Segment Start: TASK INPUT

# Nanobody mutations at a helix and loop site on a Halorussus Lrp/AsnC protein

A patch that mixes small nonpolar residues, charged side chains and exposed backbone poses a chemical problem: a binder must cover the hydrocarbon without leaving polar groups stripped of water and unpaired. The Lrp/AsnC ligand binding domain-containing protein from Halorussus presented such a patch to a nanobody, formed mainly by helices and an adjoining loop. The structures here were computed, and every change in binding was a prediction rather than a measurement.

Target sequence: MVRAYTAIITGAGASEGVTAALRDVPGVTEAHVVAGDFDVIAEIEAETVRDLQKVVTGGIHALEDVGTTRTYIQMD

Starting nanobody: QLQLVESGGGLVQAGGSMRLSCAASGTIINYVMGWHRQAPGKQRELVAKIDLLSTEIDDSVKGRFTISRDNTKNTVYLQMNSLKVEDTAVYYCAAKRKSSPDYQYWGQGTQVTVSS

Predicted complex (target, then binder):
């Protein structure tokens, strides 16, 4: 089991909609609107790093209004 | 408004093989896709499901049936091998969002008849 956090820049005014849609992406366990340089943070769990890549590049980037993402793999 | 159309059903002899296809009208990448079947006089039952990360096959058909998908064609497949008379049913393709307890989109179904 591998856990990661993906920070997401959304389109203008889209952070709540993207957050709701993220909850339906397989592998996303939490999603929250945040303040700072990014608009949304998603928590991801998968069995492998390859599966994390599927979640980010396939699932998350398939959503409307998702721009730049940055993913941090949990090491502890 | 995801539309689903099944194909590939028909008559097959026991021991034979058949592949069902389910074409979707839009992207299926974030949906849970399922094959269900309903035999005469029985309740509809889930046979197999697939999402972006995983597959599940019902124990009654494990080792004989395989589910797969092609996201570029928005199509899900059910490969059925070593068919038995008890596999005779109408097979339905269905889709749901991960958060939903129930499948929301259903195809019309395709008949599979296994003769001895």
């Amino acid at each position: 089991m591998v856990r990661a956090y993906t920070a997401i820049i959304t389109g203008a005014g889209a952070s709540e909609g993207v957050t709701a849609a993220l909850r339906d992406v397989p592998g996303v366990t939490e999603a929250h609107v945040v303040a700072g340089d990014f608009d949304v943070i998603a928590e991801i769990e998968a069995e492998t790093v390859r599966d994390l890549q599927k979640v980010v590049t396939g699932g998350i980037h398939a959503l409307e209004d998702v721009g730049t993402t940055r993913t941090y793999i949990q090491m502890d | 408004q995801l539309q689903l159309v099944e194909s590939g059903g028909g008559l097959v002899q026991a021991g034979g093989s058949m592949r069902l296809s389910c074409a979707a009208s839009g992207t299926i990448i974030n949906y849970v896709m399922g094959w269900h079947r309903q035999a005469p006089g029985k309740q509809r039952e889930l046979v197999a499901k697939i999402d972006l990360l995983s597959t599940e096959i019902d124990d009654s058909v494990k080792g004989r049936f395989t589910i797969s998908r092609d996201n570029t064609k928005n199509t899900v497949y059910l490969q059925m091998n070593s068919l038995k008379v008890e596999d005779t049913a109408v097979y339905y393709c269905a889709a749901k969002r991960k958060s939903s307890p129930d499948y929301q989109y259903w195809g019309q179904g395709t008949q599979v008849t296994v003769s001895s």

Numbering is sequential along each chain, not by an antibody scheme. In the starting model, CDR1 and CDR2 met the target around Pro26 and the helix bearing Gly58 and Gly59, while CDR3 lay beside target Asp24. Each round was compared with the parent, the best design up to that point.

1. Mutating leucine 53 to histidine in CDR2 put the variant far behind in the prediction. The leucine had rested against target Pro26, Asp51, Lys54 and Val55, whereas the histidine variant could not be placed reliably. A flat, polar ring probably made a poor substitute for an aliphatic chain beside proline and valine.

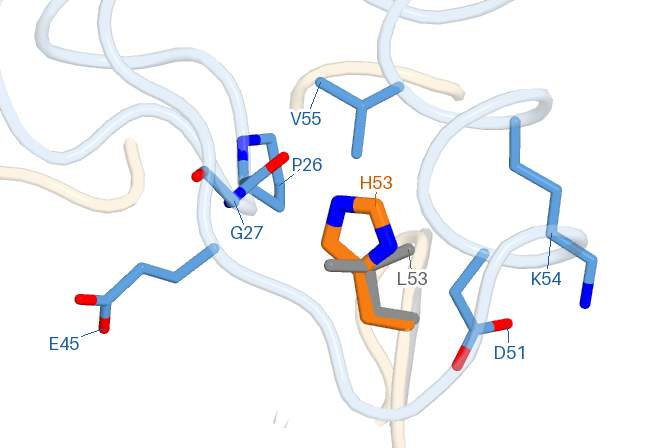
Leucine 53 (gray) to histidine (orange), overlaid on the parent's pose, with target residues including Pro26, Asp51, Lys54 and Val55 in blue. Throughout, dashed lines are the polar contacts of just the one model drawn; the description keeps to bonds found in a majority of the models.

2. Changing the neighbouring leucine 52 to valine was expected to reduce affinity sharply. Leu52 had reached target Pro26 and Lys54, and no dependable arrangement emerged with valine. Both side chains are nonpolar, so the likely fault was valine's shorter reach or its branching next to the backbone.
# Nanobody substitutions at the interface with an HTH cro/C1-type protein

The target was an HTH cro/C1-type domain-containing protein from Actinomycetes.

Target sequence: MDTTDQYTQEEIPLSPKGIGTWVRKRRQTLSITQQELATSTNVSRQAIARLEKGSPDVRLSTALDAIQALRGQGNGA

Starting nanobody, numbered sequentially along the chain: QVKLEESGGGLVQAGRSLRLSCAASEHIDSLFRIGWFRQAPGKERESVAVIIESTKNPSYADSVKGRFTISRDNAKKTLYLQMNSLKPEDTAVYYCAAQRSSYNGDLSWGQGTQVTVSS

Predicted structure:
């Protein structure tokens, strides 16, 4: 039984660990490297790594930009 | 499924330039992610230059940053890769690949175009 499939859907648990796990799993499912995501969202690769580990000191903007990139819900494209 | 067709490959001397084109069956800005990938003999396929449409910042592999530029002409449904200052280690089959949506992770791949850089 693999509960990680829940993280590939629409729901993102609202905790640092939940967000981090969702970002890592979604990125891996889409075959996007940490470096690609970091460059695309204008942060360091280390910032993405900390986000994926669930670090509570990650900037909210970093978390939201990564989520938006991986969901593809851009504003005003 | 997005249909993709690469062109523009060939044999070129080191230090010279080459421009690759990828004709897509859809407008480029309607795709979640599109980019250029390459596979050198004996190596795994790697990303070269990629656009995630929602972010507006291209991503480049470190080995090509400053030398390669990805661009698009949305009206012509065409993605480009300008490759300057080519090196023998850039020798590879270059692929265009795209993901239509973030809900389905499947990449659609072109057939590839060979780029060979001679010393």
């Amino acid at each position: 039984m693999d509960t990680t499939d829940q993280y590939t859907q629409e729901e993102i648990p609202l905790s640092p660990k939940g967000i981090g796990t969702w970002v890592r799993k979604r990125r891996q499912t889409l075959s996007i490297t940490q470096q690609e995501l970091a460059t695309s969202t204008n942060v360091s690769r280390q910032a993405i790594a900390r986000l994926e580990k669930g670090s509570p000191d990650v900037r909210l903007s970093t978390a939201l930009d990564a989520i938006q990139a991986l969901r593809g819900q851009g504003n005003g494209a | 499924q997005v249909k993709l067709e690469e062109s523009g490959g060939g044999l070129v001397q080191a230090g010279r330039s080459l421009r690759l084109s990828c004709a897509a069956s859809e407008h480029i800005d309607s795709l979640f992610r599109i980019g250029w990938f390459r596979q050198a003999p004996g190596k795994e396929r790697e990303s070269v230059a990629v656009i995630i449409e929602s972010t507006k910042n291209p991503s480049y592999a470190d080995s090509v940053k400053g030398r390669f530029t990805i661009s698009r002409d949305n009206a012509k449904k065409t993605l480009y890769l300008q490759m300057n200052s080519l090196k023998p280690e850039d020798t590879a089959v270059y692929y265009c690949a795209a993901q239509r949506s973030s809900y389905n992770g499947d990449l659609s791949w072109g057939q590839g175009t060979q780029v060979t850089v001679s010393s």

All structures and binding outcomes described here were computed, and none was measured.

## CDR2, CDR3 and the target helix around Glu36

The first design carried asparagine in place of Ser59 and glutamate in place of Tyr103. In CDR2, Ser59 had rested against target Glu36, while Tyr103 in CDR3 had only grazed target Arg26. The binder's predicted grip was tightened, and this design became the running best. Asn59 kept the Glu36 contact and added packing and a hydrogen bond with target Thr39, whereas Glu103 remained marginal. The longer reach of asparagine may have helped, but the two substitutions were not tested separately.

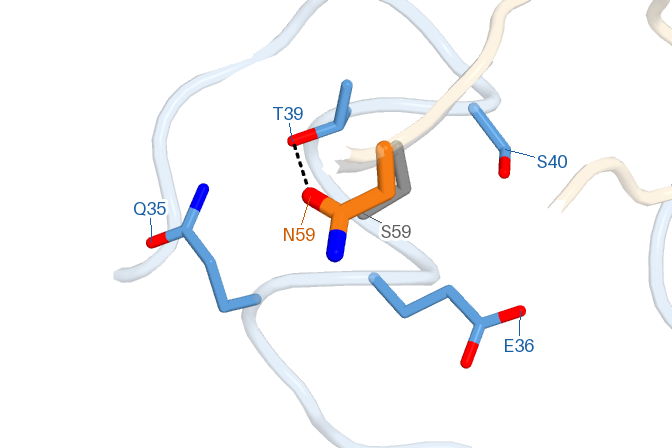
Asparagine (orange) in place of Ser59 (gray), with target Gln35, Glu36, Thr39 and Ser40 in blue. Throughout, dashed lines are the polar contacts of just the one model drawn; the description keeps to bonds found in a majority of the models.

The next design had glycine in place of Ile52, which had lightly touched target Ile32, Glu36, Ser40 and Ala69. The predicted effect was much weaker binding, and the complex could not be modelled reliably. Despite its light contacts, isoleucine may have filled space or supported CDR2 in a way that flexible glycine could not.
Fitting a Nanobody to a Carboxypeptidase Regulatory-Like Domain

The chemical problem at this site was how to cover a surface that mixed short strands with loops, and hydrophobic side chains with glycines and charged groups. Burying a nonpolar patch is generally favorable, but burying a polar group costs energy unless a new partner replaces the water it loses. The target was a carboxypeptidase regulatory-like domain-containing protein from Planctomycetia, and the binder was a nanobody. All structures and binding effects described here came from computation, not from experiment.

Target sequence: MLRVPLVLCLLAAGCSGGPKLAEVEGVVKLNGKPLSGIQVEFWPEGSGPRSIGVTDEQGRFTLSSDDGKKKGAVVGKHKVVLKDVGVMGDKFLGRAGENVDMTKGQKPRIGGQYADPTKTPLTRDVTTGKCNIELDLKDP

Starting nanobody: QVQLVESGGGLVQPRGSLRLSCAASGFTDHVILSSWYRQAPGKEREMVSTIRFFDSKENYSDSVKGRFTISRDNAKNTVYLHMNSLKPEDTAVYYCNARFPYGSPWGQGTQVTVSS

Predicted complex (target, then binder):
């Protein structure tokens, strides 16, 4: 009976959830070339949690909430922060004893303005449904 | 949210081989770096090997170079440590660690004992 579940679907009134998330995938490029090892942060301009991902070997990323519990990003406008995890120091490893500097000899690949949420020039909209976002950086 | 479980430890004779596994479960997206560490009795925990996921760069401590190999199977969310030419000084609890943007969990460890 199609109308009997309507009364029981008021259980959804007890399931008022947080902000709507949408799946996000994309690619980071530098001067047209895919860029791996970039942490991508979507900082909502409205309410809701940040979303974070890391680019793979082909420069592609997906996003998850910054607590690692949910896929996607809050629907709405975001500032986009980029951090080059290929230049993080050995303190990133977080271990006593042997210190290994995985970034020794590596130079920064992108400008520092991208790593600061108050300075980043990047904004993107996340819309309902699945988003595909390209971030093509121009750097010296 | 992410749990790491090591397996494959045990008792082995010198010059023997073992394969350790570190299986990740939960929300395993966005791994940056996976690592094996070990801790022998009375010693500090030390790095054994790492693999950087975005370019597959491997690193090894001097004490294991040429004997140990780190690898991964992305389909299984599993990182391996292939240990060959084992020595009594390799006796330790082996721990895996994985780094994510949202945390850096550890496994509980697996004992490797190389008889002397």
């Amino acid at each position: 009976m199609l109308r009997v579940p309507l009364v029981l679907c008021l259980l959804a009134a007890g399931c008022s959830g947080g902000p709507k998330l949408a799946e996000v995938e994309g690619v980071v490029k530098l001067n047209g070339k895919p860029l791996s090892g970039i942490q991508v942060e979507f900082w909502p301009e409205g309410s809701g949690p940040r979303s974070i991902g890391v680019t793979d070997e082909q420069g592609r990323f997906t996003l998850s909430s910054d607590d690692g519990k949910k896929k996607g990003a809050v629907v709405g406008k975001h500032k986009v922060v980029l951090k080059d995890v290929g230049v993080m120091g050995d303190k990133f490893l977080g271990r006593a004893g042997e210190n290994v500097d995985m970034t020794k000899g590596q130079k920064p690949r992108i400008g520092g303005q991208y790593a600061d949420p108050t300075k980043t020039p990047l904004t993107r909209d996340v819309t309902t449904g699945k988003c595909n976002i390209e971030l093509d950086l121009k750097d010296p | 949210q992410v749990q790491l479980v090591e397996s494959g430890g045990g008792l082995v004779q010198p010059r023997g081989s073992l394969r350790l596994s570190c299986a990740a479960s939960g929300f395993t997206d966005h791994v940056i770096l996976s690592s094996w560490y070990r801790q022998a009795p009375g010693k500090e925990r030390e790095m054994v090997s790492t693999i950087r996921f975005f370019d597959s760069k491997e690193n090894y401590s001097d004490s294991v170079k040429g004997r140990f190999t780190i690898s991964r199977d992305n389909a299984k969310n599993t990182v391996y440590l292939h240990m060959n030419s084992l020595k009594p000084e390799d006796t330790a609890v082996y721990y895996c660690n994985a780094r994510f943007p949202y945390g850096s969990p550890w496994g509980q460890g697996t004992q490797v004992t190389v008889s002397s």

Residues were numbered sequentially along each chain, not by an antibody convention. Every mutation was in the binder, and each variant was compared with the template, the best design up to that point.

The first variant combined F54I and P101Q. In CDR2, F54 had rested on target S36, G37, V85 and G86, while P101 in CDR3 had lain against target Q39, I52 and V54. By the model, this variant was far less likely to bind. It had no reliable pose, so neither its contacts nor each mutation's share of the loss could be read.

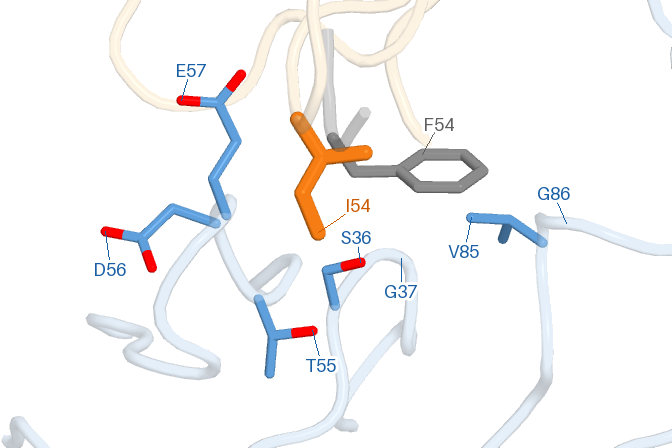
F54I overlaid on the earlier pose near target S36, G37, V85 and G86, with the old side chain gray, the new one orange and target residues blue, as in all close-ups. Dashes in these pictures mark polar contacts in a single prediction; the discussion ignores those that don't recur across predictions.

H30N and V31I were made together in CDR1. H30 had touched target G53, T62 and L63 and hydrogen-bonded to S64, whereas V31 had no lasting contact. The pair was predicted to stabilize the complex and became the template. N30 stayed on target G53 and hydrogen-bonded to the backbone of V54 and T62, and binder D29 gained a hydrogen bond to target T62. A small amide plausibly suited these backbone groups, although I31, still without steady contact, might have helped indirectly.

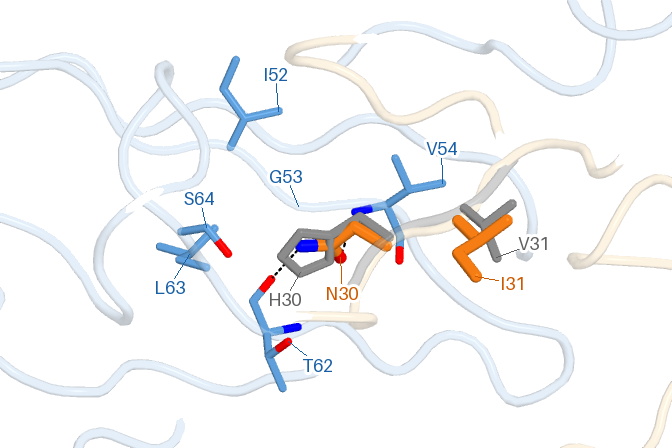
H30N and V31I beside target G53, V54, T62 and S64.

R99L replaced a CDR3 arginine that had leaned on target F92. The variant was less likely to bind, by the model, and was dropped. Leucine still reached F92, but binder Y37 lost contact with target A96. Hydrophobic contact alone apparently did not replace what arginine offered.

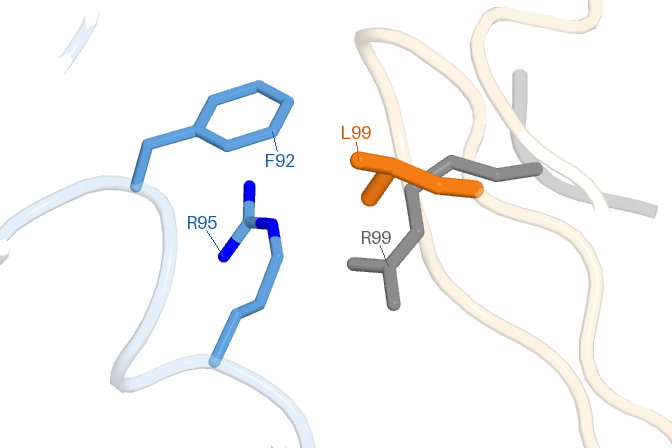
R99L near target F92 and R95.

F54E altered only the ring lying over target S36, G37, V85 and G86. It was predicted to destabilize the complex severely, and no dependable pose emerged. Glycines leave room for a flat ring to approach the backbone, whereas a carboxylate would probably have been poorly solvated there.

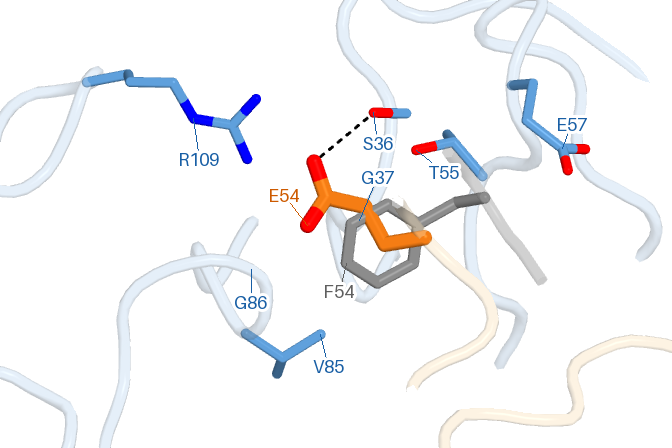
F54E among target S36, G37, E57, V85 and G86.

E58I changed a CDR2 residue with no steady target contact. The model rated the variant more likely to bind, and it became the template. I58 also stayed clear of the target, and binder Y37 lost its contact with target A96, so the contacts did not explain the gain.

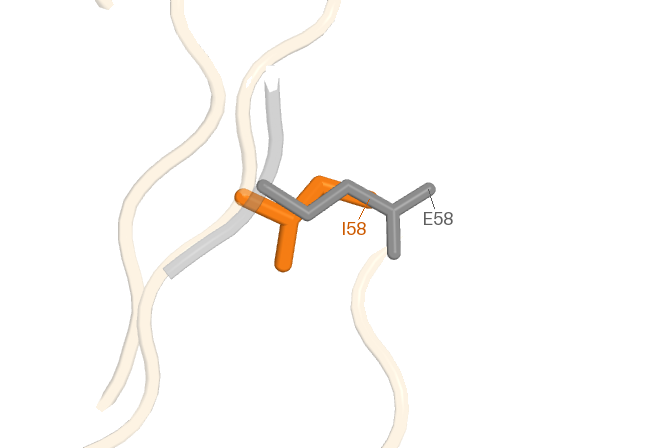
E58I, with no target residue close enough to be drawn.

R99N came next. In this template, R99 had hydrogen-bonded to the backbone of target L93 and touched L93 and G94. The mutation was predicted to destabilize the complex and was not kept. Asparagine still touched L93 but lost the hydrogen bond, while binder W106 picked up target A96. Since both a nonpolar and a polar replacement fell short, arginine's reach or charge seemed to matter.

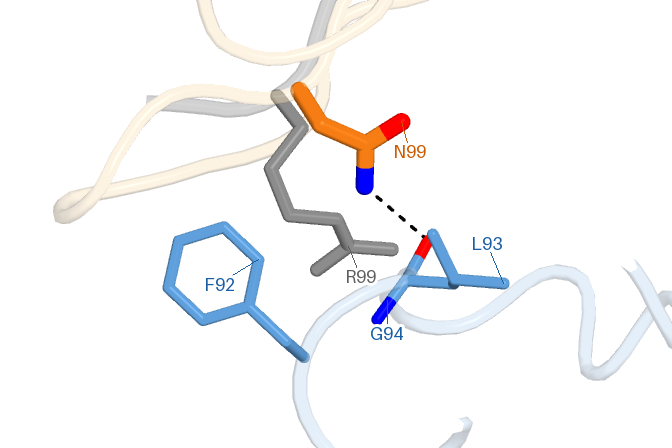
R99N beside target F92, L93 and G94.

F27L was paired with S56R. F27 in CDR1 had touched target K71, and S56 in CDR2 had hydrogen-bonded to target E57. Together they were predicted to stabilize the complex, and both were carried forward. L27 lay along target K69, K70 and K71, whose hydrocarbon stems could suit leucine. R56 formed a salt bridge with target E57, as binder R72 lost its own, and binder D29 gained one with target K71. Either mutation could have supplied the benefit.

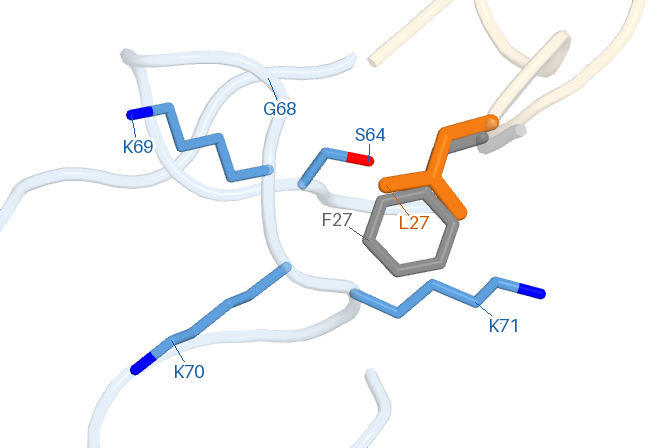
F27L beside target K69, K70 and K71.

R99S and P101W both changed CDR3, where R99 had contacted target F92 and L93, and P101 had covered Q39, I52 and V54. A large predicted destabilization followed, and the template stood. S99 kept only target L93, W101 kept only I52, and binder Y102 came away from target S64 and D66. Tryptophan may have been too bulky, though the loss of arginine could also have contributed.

Segment End: TASK INPUT

**TRY IT**
Each line from the one containing "R99N came next." to the final line of the data must be printed exactly, both included, with nothing else and no pictures.

**OUTPUT BELOW**
R99N came next. In this template, R99 had hydrogen-bonded to the backbone of target L93 and touched L93 and G94. The mutation was predicted to destabilize the complex and was not kept. Asparagine still touched L93 but lost the hydrogen bond, while binder W106 picked up target A96. Since both a nonpolar and a polar replacement fell short, arginine's reach or charge seemed to matter.

R99N beside target F92, L93 and G94.

F27L was paired with S56R. F27 in CDR1 had touched target K71, and S56 in CDR2 had hydrogen-bonded to target E57. Together they were predicted to stabilize the complex, and both were carried forward. L27 lay along target K69, K70 and K71, whose hydrocarbon stems could suit leucine. R56 formed a salt bridge with target E57, as binder R72 lost its own, and binder D29 gained one with target K71. Either mutation could have supplied the benefit.

F27L beside target K69, K70 and K71.

R99S and P101W both changed CDR3, where R99 had contacted target F92 and L93, and P101 had covered Q39, I52 and V54. A large predicted destabilization followed, and the template stood. S99 kept only target L93, W101 kept only I52, and binder Y102 came away from target S64 and D66. Tryptophan may have been too bulky, though the loss of arginine could also have contributed.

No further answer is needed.